By default, the coreupdate Kubernetes Service will be available on port 30002 on every node in the Kubernetes cluster. If this port conflicts with an existing Kubernetes Service, simply modify the sample configuration file and change the value of NodePort.

Advanced Configuration

Securing CoreUpdate with TLS

Start by downloading the alternate replication controller available alongside this guide.

This replication controller expects an additional secret named coreupdate-tls-secret. The secret must contain a TLS certificate and key based on the following template:

apiVersion: v1
kind: Secret
metadata:
  namespace: coreupdate
  name: coreupdate-tls-secret
data:
  cert: {BASE64CERT}
  key: {BASE64KEY}

Base64-encode the TLS certificate and key, replacing {BASE64CERT} and {BASE64KEY} in the above template, respectively. Save this file as coreupdate-tls-secret.yml.
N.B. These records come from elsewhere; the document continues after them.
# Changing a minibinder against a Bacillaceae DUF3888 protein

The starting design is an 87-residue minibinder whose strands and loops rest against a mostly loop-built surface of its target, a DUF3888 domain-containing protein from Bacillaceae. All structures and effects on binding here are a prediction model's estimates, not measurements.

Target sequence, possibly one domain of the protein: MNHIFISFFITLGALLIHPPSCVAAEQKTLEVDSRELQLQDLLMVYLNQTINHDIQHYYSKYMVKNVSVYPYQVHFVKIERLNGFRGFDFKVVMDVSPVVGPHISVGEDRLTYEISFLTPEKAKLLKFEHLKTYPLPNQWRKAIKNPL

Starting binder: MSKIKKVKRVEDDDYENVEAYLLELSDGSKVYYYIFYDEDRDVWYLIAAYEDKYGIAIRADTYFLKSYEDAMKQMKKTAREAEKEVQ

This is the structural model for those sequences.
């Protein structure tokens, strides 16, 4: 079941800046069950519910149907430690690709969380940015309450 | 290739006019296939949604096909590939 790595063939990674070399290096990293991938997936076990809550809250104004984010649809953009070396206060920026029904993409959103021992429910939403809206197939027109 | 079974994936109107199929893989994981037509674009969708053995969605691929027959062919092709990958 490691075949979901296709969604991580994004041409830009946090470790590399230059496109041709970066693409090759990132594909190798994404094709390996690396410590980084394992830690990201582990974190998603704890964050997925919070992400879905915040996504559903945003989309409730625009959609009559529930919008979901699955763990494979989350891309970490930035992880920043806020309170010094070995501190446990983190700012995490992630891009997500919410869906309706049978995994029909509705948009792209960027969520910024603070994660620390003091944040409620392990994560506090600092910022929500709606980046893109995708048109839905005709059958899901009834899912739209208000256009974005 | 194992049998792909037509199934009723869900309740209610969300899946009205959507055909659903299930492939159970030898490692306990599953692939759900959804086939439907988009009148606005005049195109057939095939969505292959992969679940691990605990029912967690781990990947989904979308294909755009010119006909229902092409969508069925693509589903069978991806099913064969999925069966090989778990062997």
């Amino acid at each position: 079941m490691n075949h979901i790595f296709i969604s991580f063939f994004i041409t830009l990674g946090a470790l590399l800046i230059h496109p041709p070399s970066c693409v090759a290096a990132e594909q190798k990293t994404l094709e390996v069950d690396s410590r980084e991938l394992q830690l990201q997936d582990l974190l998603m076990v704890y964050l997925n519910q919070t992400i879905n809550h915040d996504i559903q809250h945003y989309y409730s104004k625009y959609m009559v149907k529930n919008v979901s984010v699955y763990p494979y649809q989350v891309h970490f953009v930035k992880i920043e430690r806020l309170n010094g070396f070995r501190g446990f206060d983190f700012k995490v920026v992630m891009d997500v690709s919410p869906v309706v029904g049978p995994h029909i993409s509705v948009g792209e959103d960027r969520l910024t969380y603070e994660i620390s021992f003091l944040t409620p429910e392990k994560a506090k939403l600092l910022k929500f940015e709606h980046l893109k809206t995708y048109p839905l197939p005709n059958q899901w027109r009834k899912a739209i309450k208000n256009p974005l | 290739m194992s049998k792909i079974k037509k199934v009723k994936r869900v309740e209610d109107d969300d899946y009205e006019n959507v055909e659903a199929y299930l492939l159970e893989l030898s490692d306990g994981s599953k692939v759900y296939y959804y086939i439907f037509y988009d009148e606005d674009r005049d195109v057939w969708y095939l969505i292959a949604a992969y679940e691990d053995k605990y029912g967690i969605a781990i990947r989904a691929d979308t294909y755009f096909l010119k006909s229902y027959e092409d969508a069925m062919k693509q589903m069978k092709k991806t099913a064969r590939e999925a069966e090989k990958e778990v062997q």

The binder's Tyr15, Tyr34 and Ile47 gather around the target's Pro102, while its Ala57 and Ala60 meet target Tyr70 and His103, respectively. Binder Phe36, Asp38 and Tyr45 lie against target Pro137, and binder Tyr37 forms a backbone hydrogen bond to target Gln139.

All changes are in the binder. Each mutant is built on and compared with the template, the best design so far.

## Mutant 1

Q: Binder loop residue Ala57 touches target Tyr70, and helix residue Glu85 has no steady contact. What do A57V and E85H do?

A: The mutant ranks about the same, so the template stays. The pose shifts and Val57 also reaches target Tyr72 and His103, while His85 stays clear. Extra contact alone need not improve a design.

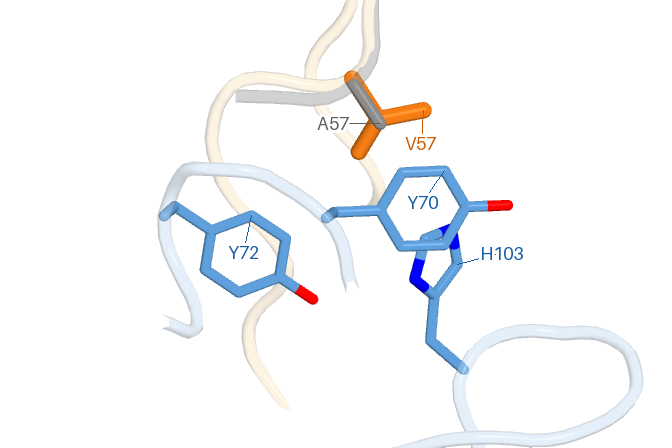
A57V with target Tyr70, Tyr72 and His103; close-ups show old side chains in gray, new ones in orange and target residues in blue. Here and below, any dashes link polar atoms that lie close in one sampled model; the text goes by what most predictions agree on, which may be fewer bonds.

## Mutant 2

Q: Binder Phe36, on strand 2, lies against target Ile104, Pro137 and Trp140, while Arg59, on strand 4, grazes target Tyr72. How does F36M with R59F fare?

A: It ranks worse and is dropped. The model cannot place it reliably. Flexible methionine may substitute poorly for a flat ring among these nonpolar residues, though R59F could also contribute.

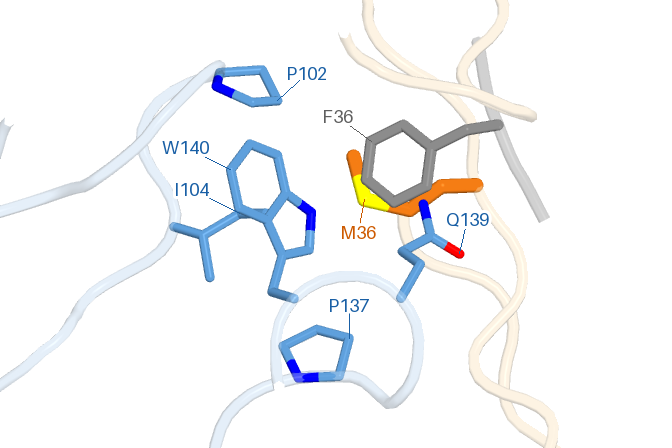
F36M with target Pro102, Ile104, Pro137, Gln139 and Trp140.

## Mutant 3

When you construct your CoreUpdate config file, be sure to set the following options:

TLS_CERT_FILE: /etc/coreupdate-tls/cert
TLS_KEY_FILE: /etc/coreupdate-tls/key

From here, continue with the normal deployment process, being sure to create the coreupdate-tls-secret in Kubernetes, and to use the alternate replication controller. It is also suggested to use port 443 instead of port 80 when creating the necessary Kubernetes service object.

Reconfigure CoreUpdate

In the event that CoreUpdate needs to be reconfigured, take the following steps:

  1. Make any changes to the CoreUpdate config file, then construct a new config secret based on the template used during the initial deploy.
  2. Replace the existing config secret object in Kubernetes with the new object:

     $ kubectl replace -f coreupdate-config-secret.yml
     replicationcontrollers/coreupdate-app
    
  3. Scale the replication controller down to zero, causing all existing pods to be destroyed:

     $ kubectl scale --namespace=coreupdate scale --replicas=0 rc coreupdate-app
     scaled
    
  4. Now, scale the replication controller back up to size of one or more:

     $ kubectl scale --namespace=coreupdate scale --replicas=1 rc coreupdate-app
     scaled
    

At this point, CoreUpdate should be deployed using the new config secret.